(Beginning of Record excerpts)

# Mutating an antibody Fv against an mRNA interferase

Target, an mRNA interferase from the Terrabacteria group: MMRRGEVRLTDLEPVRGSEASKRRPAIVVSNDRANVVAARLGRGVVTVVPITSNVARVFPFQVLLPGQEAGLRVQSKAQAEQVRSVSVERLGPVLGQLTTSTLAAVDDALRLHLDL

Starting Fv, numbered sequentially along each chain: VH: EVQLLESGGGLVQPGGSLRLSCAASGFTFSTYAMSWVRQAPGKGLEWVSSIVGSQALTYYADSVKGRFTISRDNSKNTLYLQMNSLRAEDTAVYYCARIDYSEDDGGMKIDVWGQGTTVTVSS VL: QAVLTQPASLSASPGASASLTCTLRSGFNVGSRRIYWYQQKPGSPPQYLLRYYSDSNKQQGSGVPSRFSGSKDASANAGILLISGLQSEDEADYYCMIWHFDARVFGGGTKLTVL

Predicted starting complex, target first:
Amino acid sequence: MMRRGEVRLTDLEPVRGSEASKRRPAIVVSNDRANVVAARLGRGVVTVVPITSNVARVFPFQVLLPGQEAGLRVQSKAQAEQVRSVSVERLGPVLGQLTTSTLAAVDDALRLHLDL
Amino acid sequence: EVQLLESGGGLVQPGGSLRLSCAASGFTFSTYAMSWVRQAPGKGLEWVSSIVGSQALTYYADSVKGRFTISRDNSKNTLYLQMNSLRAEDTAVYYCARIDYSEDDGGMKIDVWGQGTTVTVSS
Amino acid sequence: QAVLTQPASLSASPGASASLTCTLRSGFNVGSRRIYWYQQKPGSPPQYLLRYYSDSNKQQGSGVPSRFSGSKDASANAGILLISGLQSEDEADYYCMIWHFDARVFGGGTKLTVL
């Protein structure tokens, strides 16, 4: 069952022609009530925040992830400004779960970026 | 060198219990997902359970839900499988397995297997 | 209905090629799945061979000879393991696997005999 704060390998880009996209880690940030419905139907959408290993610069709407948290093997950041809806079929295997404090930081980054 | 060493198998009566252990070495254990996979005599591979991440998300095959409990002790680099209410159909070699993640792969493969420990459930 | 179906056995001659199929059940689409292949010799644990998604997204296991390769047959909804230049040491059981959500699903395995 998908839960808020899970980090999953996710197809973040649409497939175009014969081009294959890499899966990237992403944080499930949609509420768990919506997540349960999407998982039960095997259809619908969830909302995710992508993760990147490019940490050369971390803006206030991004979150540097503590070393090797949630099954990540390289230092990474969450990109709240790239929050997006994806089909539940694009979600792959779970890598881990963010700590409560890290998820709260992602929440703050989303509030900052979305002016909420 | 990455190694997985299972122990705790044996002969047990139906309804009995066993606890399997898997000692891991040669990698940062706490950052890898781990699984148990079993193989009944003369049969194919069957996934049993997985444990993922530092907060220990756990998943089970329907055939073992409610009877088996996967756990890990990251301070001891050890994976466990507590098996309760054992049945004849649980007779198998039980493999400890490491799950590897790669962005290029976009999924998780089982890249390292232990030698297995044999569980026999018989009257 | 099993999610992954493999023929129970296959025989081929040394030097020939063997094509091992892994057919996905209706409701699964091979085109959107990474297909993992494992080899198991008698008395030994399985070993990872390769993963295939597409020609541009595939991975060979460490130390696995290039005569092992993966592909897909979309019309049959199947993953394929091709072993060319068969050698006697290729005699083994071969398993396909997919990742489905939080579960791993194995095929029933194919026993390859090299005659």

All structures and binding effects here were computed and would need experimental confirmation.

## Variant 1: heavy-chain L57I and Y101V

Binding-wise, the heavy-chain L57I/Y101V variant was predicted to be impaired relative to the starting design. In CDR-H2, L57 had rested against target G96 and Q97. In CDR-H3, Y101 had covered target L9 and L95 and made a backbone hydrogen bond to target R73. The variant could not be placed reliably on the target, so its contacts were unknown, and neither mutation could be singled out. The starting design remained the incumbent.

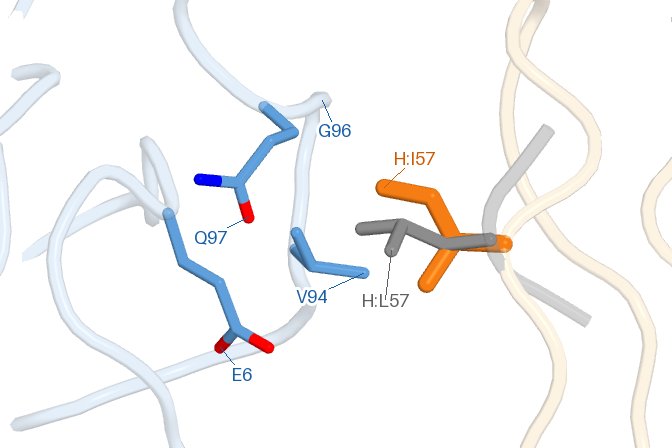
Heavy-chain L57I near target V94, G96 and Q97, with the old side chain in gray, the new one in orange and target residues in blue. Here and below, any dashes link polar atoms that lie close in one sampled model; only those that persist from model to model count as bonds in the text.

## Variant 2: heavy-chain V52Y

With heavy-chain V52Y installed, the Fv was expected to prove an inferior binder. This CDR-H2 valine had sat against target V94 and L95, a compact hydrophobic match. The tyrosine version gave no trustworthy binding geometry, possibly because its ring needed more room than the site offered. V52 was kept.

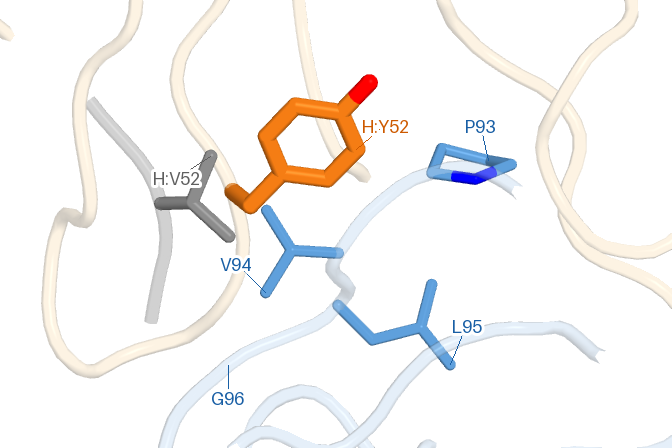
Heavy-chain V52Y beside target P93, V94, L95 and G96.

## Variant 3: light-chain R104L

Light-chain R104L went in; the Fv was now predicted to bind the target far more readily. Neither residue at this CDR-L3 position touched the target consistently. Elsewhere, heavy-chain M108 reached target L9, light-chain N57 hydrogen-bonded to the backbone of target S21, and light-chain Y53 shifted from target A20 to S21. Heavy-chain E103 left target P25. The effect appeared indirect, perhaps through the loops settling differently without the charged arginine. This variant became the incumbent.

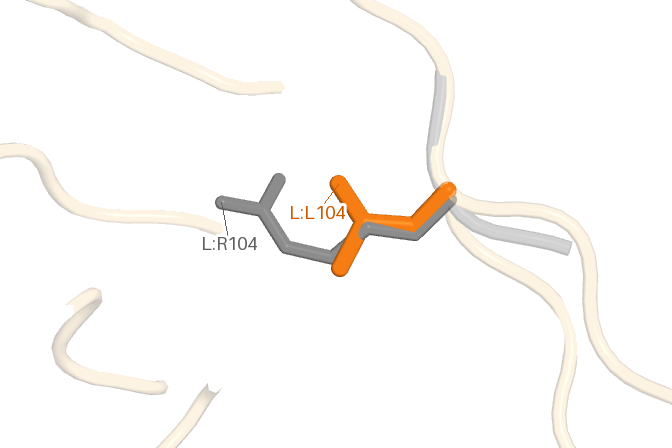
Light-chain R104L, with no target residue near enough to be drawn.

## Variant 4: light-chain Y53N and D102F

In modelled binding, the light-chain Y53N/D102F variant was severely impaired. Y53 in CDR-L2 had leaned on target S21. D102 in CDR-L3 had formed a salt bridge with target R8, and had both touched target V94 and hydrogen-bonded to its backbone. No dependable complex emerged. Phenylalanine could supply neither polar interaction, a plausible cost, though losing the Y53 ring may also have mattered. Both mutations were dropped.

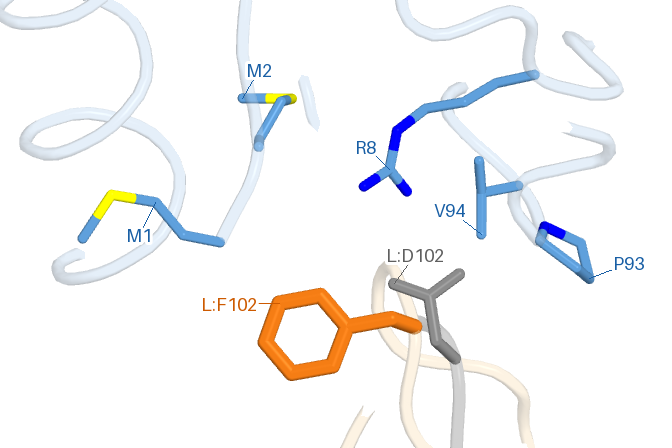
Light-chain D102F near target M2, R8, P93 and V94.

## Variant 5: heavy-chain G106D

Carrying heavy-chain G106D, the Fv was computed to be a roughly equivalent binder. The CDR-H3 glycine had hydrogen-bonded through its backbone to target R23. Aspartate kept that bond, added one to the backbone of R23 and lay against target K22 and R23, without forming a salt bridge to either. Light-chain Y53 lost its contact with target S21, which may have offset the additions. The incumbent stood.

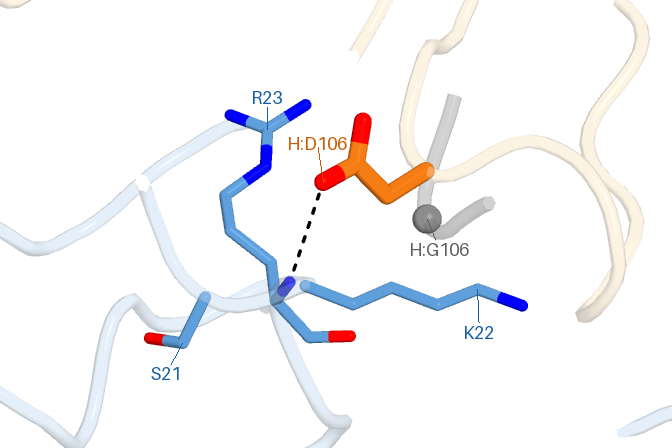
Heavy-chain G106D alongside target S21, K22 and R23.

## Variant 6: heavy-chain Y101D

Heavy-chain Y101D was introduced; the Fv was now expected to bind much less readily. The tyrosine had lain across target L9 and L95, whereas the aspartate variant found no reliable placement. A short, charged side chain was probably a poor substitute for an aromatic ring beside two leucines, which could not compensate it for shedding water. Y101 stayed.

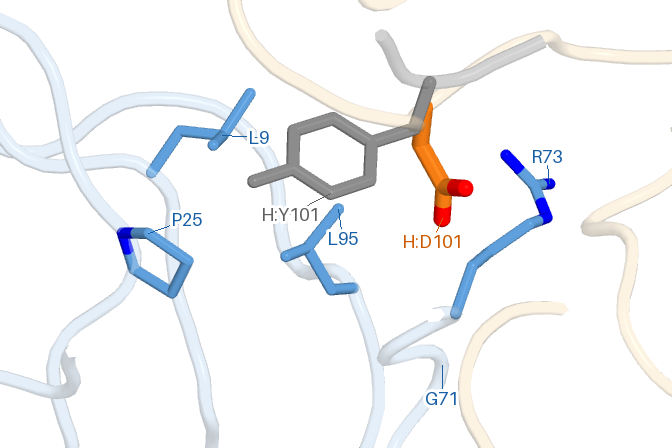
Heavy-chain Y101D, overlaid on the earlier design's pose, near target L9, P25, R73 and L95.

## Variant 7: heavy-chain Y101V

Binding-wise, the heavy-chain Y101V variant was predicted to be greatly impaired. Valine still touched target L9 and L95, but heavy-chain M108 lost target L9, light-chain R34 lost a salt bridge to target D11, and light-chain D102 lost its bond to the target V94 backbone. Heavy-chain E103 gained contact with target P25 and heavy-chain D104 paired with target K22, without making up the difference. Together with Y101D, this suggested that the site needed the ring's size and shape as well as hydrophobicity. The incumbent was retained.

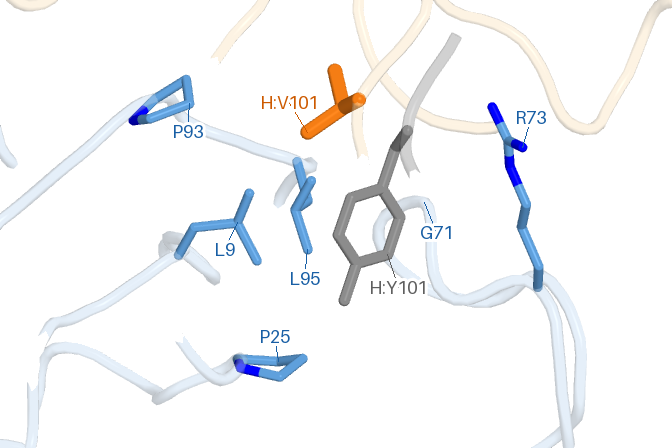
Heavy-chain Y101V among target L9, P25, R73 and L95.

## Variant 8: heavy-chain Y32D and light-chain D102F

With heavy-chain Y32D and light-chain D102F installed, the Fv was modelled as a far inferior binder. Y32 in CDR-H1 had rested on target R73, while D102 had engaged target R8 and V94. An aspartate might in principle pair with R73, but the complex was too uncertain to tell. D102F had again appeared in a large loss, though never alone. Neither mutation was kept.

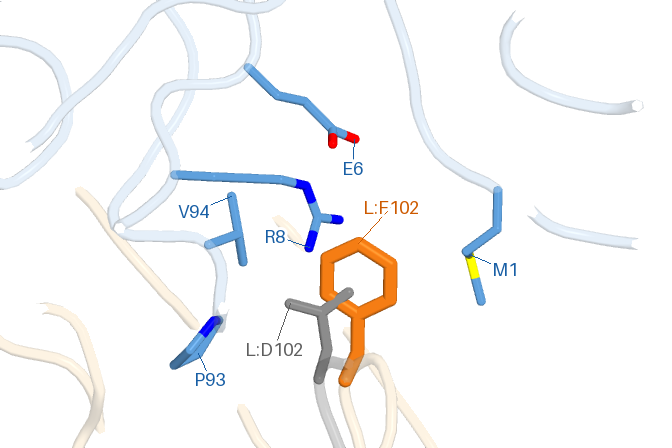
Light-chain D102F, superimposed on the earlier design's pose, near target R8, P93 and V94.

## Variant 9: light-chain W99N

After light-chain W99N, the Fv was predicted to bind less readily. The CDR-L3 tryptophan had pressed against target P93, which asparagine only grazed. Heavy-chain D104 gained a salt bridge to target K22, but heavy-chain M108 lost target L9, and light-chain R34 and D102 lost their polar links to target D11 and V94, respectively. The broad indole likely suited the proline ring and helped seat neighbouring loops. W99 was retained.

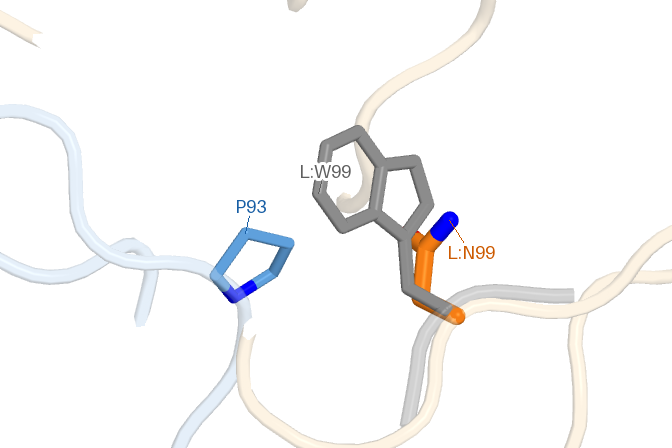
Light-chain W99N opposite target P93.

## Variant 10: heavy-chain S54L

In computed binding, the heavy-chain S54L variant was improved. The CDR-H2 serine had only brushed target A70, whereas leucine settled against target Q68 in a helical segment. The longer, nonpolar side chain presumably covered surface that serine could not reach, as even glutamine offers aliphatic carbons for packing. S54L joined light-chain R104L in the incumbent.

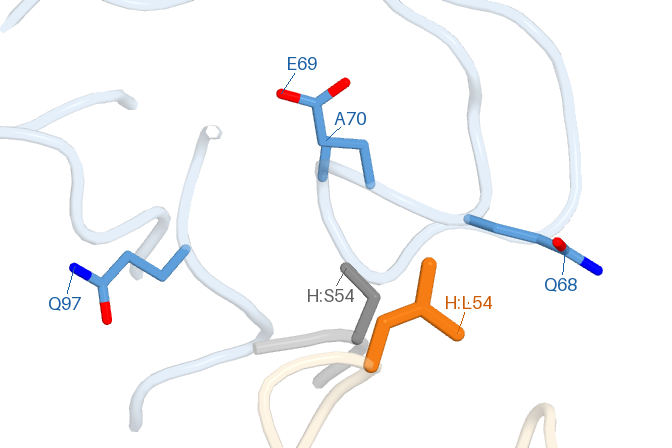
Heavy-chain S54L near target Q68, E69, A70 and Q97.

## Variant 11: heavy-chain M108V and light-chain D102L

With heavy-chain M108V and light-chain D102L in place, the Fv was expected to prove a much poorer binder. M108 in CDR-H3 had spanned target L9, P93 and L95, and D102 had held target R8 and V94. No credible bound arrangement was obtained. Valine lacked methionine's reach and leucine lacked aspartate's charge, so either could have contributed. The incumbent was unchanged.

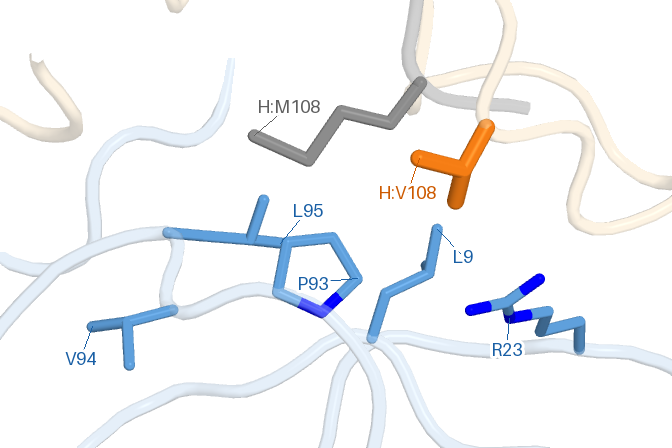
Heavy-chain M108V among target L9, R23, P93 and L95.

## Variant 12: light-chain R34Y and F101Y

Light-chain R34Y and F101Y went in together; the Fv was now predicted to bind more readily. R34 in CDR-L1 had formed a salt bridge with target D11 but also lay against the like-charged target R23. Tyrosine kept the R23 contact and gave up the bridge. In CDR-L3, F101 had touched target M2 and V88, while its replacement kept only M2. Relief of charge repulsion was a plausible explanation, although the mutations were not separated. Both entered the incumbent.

(End of Record excerpts)

> **What you have to do**: Report, from the entries above, each line where "kept" is found.

> **Exercise result**:
With heavy-chain V52Y installed, the Fv was expected to prove an inferior binder. This CDR-H2 valine had sat against target V94 and L95, a compact hydrophobic match. The tyrosine version gave no trustworthy binding geometry, possibly because its ring needed more room than the site offered. V52 was kept.
Carrying heavy-chain G106D, the Fv was computed to be a roughly equivalent binder. The CDR-H3 glycine had hydrogen-bonded through its backbone to target R23. Aspartate kept that bond, added one to the backbone of R23 and lay against target K22 and R23, without forming a salt bridge to either. Light-chain Y53 lost its contact with target S21, which may have offset the additions. The incumbent stood.
With heavy-chain Y32D and light-chain D102F installed, the Fv was modelled as a far inferior binder. Y32 in CDR-H1 had rested on target R73, while D102 had engaged target R8 and V94. An aspartate might in principle pair with R73, but the complex was too uncertain to tell. D102F had again appeared in a large loss, though never alone. Neither mutation was kept.
Light-chain R34Y and F101Y went in together; the Fv was now predicted to bind more readily. R34 in CDR-L1 had formed a salt bridge with target D11 but also lay against the like-charged target R23. Tyrosine kept the R23 contact and gave up the bridge. In CDR-L3, F101 had touched target M2 and V88, while its replacement kept only M2. Relief of charge repulsion was a plausible explanation, although the mutations were not separated. Both entered the incumbent.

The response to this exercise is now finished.